葉昔看了葉裳一眼,見他的好心情此時在聽聞此事似乎又沒了,知曉蘇風暖並沒有讓他知道這事兒。笑著說,“我外出遊歷期間,與師妹機緣巧合拜了同一人為師。”
這話說的簡單,卻也不好讓陳述去刨根問底細究了。
陳述欷歔道,“真沒想到啊。”
葉昔看著他,不知道他說的是沒想到他和蘇風暖是同一個師傅的師兄妹,還是沒想到蘇風暖與他想象的傳言不一樣。他笑了笑,不再接話。
陳述轉頭看向葉裳,見他的臉隱在一片yīn影裡,濃濃郁鬱,他實在猜不透今日葉裳怎麼會有如此大的情緒波動?以前談到蘇風暖的時候,他就嫌惡至極。難道他真是不喜歡蘇風暖已經到惡極的地步了?今日見到她就恨不得劈了她?或者是因為他心裡還在怪蘇大將軍當年沒能救了他父母?所以,對蘇府人都惡極?
他咳嗽了一聲,小聲說,“兄弟,蘇小姐和傳言中不一樣,你發現了沒?”
葉裳抬眼看了他一眼,涼涼的,嗤笑,“怎麼不一樣了?當街縱馬,一身風塵氣,言語粗惡,行止粗俗,動不動就喜歡揮刀揮劍,如個母夜叉一般厲害,半絲禮數沒有,尋常小姐見到你我,早就下馬見禮了,她卻一直沒下馬,不但如此,還斬斷了我車廂的簾幕,揚言劈我府門,如此囂張,哪裡與傳言不一樣了?”
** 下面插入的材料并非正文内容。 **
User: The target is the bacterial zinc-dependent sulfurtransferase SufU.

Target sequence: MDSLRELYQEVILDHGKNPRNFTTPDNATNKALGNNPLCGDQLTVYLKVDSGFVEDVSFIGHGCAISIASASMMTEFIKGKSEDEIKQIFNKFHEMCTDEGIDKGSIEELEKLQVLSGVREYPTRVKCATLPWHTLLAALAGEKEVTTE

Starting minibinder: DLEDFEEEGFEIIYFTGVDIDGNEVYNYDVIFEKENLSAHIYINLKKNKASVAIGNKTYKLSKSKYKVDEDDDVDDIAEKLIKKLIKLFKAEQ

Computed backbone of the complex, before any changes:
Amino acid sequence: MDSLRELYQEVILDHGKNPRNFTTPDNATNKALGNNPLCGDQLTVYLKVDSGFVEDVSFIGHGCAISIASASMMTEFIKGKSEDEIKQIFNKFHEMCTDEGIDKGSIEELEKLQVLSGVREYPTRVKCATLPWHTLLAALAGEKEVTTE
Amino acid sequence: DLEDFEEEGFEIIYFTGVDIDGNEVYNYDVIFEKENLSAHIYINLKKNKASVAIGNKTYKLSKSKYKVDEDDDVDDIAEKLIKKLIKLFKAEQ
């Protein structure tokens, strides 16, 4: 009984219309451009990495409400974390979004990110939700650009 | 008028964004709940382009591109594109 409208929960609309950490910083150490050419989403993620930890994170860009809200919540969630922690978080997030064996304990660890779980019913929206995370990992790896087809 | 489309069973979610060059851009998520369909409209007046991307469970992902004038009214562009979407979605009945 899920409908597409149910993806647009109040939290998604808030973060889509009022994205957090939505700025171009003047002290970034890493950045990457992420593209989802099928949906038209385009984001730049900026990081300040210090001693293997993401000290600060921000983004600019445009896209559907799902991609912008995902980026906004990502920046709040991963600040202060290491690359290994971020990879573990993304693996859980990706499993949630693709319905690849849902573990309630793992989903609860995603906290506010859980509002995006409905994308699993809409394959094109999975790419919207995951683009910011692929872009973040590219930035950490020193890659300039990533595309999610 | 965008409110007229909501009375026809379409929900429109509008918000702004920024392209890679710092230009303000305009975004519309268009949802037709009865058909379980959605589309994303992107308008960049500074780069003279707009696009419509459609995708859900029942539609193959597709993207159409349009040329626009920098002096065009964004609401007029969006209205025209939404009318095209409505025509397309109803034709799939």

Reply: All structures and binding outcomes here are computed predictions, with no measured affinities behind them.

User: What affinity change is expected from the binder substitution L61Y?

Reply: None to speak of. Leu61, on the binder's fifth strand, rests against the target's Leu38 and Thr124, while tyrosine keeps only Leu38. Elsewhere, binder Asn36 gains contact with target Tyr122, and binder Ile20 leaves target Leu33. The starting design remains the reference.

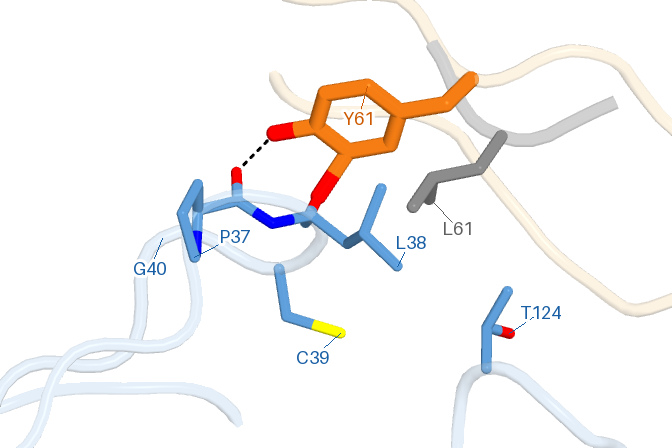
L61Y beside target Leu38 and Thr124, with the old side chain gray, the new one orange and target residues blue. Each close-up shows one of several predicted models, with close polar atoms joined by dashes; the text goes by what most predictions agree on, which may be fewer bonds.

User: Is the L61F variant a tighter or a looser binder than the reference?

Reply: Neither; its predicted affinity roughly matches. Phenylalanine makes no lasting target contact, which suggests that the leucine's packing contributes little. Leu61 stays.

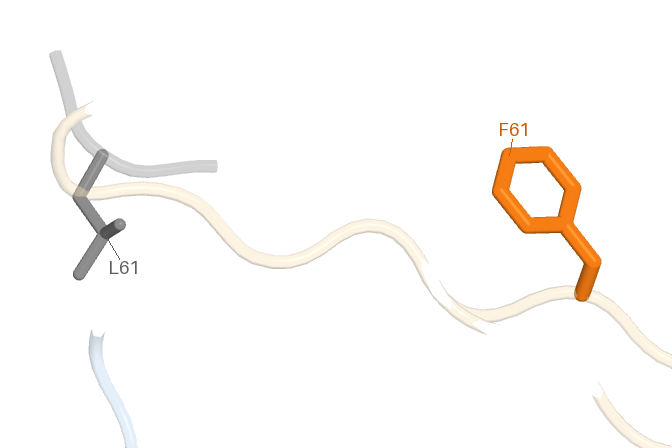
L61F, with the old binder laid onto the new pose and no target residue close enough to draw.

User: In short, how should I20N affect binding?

陳述一噎,看著葉裳,這話雖然聽著沒甚麼不對,跟蘇風暖都能對上邊,可是他就是覺得哪裡不對。他吶吶了半晌,說,“雖然你說的也對,可是,蘇姑娘行止灑脫隨意,言語慡利,不矯揉造作,雖然禮數不周全,但也沒你說的這麼不堪吧?”
葉裳冷冷地哼了一聲。
陳述又道,“我倒是覺得蘇小姐很好,京中大家閨秀都跟一個模子裡刻出來的一樣,看久了,委實無趣,倒不如這蘇小姐了。”
葉裳冷笑一聲,瞅著陳述,“她沒縱馬踩爆了你的頭,沒拿劍砍了你的腦袋,你就覺得她很好了?非要腦袋被踩了被砍了,你才知道她不好?”
陳述一噎,看著葉裳,張了張嘴,沒了聲。
“你腦袋上的大包還沒退呢,這就忘了拜誰所賜了。你可真有出息。”葉裳冷冷地嗤笑。
陳述聽聞他如此說,腦袋上的大包頓時疼了起來,但還是覺得不該怪蘇風暖,“是我沒想到她就是蘇府小姐,實在是太吃驚了,才撞了腦袋,這也不怪人家。”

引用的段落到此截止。